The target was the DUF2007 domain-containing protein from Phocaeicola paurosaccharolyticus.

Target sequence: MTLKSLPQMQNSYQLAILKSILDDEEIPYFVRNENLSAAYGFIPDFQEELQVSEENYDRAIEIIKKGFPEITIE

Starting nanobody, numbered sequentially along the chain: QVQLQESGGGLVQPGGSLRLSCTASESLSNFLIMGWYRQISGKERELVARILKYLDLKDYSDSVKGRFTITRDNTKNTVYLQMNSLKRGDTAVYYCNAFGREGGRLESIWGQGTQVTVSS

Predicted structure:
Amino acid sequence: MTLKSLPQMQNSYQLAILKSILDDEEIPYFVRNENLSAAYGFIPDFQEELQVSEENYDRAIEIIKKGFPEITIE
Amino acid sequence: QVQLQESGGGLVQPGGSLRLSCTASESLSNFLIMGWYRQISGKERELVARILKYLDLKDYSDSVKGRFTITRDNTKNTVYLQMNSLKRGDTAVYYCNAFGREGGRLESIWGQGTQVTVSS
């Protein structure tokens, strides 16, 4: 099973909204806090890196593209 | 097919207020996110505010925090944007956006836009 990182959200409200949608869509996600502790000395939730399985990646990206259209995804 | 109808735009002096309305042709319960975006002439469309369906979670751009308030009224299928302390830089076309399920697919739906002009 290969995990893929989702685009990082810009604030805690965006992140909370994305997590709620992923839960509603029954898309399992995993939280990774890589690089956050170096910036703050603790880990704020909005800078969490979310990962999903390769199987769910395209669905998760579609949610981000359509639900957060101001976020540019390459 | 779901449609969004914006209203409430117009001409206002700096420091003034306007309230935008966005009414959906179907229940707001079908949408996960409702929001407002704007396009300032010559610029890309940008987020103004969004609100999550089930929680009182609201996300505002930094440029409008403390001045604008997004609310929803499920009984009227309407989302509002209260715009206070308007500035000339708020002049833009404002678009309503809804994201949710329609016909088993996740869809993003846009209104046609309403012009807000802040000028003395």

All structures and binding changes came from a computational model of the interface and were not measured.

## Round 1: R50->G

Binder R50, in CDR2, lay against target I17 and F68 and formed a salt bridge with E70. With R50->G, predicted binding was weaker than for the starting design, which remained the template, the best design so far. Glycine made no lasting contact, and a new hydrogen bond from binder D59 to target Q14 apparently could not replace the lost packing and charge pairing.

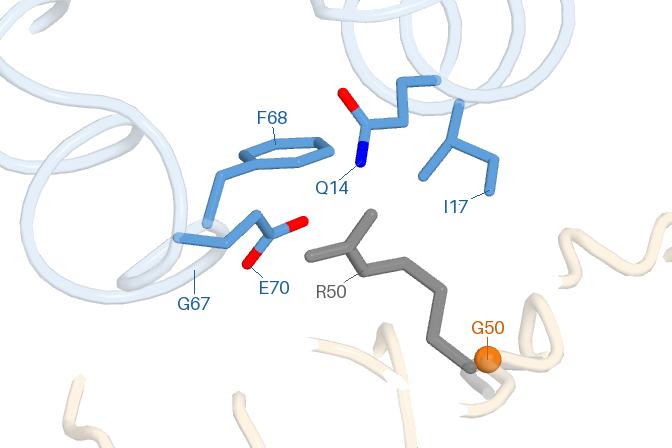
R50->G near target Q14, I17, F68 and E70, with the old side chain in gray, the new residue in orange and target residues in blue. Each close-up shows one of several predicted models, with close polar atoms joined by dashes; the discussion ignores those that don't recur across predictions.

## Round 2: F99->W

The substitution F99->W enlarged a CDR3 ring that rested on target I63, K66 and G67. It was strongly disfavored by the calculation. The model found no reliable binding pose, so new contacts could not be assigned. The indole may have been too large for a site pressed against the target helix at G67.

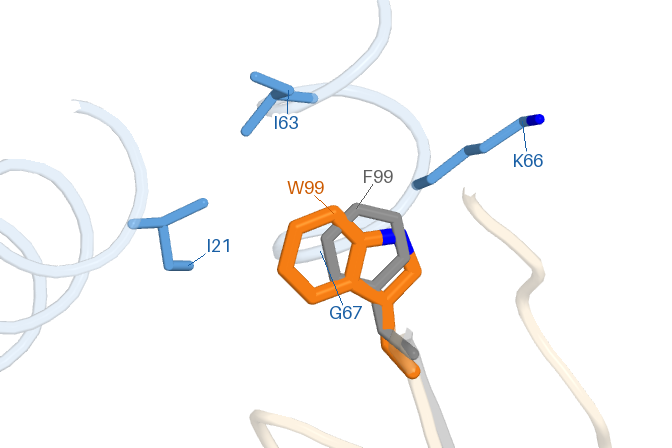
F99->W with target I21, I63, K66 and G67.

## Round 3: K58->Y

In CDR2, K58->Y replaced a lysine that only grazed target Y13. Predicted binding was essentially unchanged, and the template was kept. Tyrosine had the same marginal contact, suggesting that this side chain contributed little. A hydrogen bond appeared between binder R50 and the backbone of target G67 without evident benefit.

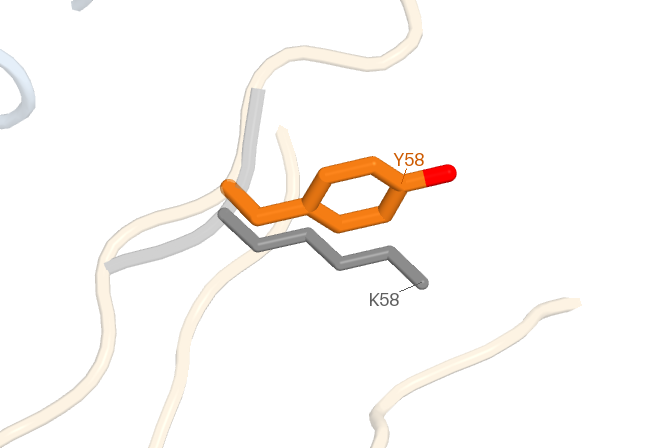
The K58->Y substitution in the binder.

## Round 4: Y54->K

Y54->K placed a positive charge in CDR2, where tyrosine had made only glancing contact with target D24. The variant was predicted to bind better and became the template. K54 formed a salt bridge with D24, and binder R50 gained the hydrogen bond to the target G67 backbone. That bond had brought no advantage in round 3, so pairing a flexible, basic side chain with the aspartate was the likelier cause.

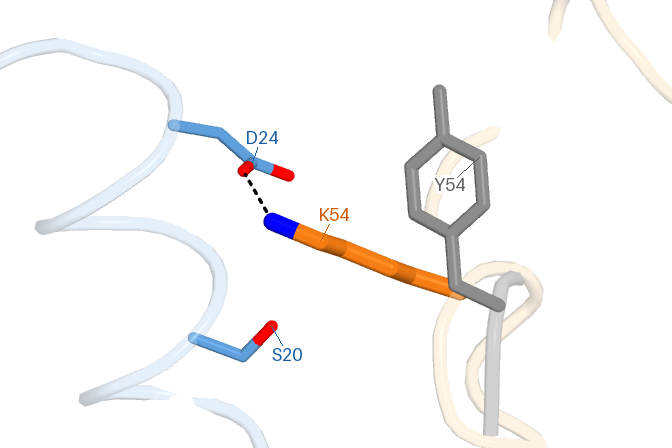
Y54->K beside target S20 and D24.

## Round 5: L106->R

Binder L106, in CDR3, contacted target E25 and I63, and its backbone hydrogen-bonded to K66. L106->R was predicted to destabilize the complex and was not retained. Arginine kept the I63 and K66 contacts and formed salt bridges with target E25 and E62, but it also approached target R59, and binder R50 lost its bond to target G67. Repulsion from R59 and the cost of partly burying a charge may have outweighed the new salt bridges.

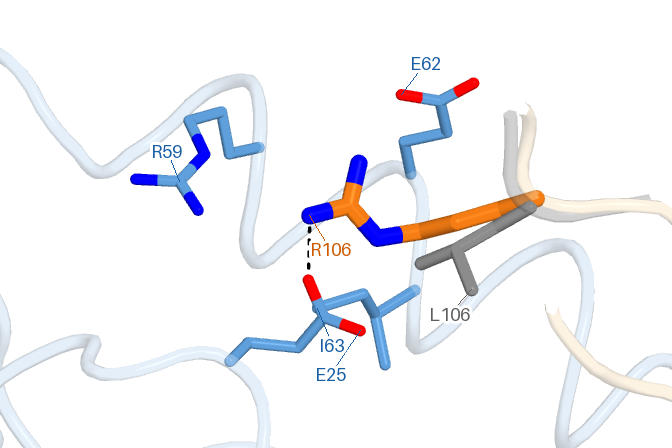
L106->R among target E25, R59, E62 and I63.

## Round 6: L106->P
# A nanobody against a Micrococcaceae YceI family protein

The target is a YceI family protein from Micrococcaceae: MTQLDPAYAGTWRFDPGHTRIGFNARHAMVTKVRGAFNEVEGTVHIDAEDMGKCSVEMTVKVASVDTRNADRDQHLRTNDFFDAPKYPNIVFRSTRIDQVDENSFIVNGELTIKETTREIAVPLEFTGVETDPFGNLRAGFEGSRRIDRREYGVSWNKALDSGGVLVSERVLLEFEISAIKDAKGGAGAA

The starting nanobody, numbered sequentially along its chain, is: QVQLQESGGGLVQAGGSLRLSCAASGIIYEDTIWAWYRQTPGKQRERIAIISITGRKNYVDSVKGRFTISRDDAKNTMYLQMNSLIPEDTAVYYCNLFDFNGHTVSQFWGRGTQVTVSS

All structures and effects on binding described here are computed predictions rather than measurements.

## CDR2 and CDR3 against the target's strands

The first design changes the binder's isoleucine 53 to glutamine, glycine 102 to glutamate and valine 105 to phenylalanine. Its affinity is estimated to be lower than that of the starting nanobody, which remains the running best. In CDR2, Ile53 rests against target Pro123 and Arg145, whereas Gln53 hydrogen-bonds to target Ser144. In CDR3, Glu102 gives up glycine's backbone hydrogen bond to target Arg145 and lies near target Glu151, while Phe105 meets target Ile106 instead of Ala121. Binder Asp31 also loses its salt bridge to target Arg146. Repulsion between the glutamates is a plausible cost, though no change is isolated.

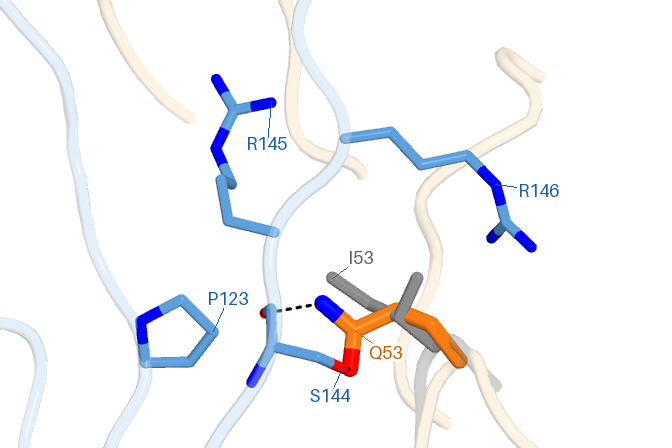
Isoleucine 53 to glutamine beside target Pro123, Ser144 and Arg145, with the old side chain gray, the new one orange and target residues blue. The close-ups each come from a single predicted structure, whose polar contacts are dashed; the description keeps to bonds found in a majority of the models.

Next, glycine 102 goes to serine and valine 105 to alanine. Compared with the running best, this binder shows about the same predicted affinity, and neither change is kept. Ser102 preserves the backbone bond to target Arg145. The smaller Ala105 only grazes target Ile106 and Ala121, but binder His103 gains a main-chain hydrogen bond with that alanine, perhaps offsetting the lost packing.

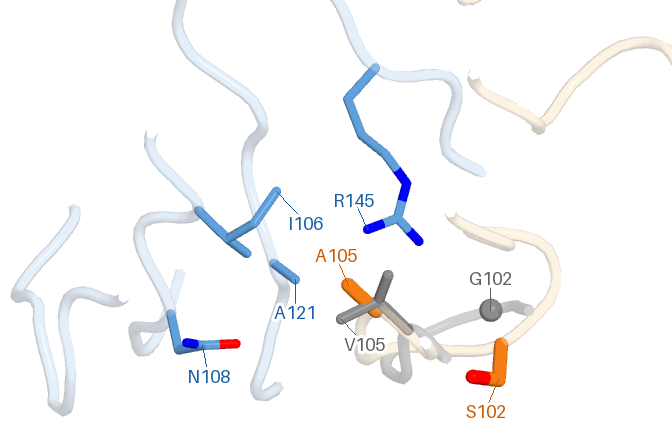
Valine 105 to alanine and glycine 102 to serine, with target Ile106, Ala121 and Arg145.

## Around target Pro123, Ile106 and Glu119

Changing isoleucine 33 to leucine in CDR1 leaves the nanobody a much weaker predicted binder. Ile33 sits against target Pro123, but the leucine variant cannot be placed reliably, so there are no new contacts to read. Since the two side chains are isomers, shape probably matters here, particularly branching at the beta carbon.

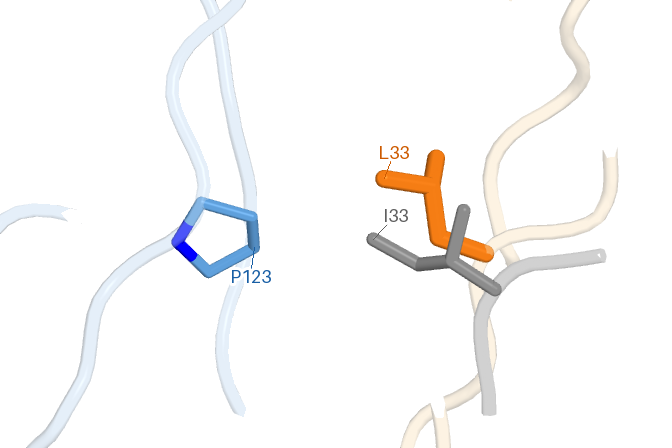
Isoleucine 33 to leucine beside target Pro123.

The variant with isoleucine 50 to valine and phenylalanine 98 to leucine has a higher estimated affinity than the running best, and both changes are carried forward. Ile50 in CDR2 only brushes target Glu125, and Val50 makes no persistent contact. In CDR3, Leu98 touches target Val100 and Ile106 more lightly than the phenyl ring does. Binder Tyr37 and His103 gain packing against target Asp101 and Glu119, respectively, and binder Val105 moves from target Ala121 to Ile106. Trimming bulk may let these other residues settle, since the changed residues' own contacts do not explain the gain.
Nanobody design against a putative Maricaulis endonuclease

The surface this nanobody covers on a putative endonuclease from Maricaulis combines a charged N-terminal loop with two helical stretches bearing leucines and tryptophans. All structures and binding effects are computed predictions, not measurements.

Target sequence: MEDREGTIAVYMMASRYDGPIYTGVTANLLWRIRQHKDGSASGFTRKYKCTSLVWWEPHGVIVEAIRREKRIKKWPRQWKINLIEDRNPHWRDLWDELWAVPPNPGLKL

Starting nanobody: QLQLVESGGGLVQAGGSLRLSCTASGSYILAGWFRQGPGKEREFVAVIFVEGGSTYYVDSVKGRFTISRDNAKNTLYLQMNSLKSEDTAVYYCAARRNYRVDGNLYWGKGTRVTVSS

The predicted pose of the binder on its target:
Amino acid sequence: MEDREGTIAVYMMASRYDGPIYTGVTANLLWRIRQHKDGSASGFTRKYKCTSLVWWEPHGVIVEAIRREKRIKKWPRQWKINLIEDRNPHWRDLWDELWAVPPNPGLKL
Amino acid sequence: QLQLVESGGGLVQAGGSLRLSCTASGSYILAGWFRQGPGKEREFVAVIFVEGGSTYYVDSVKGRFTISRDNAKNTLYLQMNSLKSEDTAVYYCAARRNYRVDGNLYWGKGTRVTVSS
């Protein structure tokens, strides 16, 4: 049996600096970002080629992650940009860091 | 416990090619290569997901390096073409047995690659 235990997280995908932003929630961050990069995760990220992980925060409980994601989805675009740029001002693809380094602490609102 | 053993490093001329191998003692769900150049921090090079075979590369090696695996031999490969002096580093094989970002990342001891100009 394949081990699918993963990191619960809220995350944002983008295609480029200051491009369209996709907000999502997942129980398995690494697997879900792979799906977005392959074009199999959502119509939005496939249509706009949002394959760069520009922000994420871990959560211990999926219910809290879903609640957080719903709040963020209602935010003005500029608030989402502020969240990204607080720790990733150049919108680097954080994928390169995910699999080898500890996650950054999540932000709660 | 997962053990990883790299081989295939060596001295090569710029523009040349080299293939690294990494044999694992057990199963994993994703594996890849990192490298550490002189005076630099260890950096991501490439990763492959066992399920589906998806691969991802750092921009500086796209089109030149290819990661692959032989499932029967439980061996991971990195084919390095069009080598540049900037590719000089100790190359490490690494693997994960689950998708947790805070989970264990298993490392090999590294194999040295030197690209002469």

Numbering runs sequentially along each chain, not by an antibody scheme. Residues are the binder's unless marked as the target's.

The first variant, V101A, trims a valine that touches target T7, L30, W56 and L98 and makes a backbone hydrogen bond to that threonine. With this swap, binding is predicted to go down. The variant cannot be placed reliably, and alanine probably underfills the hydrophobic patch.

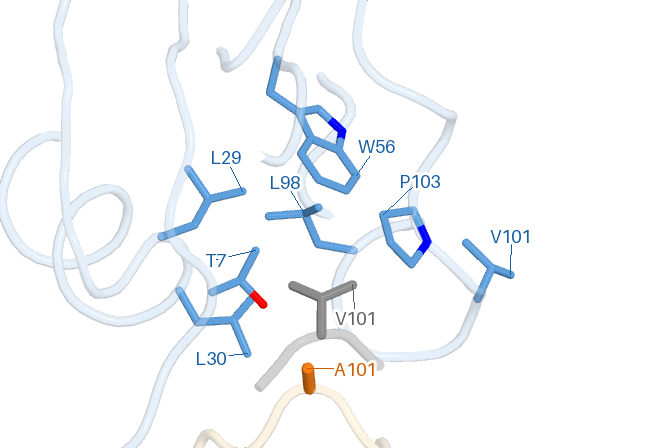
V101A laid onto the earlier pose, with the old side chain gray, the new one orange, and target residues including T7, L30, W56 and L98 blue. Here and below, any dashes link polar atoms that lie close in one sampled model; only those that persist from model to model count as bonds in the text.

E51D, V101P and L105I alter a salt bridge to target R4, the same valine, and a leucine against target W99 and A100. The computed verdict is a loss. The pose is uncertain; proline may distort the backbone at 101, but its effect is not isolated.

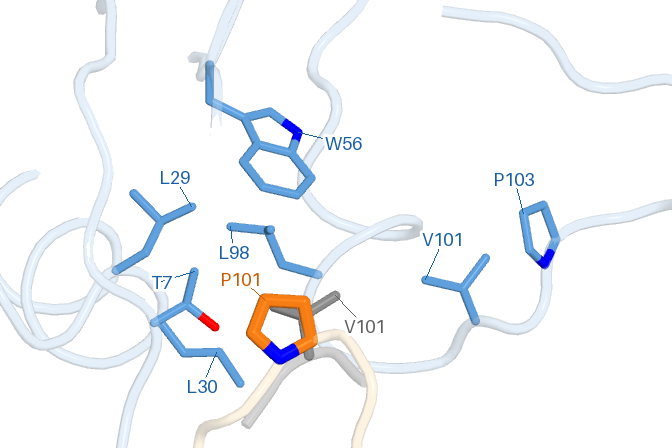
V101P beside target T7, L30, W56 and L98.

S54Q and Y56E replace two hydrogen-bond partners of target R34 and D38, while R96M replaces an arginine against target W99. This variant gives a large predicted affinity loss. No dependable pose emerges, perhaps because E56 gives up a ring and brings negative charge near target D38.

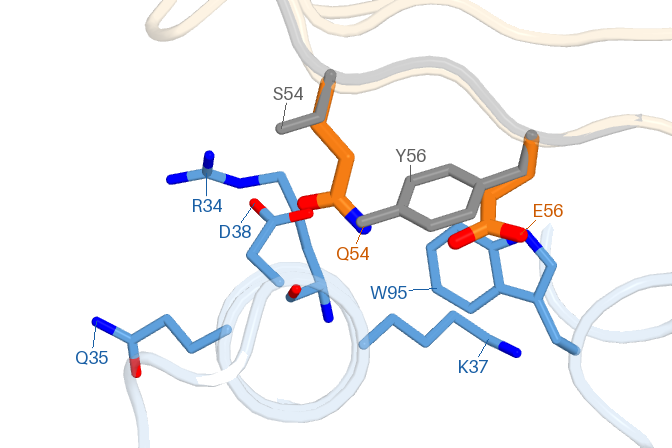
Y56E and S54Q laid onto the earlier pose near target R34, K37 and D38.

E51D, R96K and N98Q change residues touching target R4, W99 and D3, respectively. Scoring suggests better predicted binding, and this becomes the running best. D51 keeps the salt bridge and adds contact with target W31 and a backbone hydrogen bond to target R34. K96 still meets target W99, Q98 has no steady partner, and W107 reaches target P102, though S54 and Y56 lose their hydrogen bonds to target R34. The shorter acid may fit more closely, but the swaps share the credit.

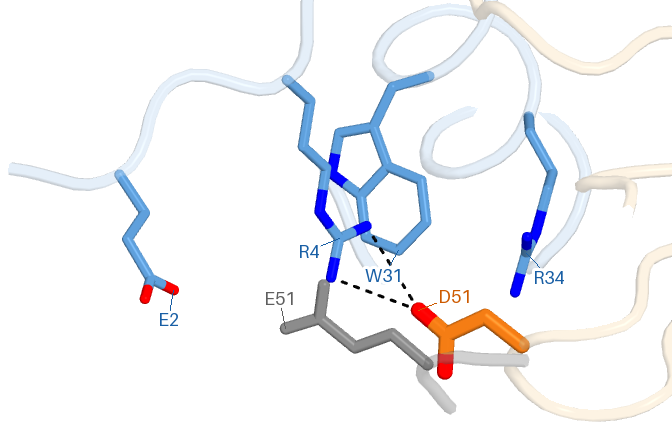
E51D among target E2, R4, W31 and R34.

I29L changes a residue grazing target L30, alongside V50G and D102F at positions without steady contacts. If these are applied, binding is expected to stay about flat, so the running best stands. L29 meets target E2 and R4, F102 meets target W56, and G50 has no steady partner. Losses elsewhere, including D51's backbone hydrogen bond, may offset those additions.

→ About this exercise: Copy out the lines of the data where the word "without" can be found.

→ Answer area:
In CDR2, K58->Y replaced a lysine that only grazed target Y13. Predicted binding was essentially unchanged, and the template was kept. Tyrosine had the same marginal contact, suggesting that this side chain contributed little. A hydrogen bond appeared between binder R50 and the backbone of target G67 without evident benefit.
I29L changes a residue grazing target L30, alongside V50G and D102F at positions without steady contacts. If these are applied, binding is expected to stay about flat, so the running best stands. L29 meets target E2 and R4, F102 meets target W56, and G50 has no steady partner. Losses elsewhere, including D51's backbone hydrogen bond, may offset those additions.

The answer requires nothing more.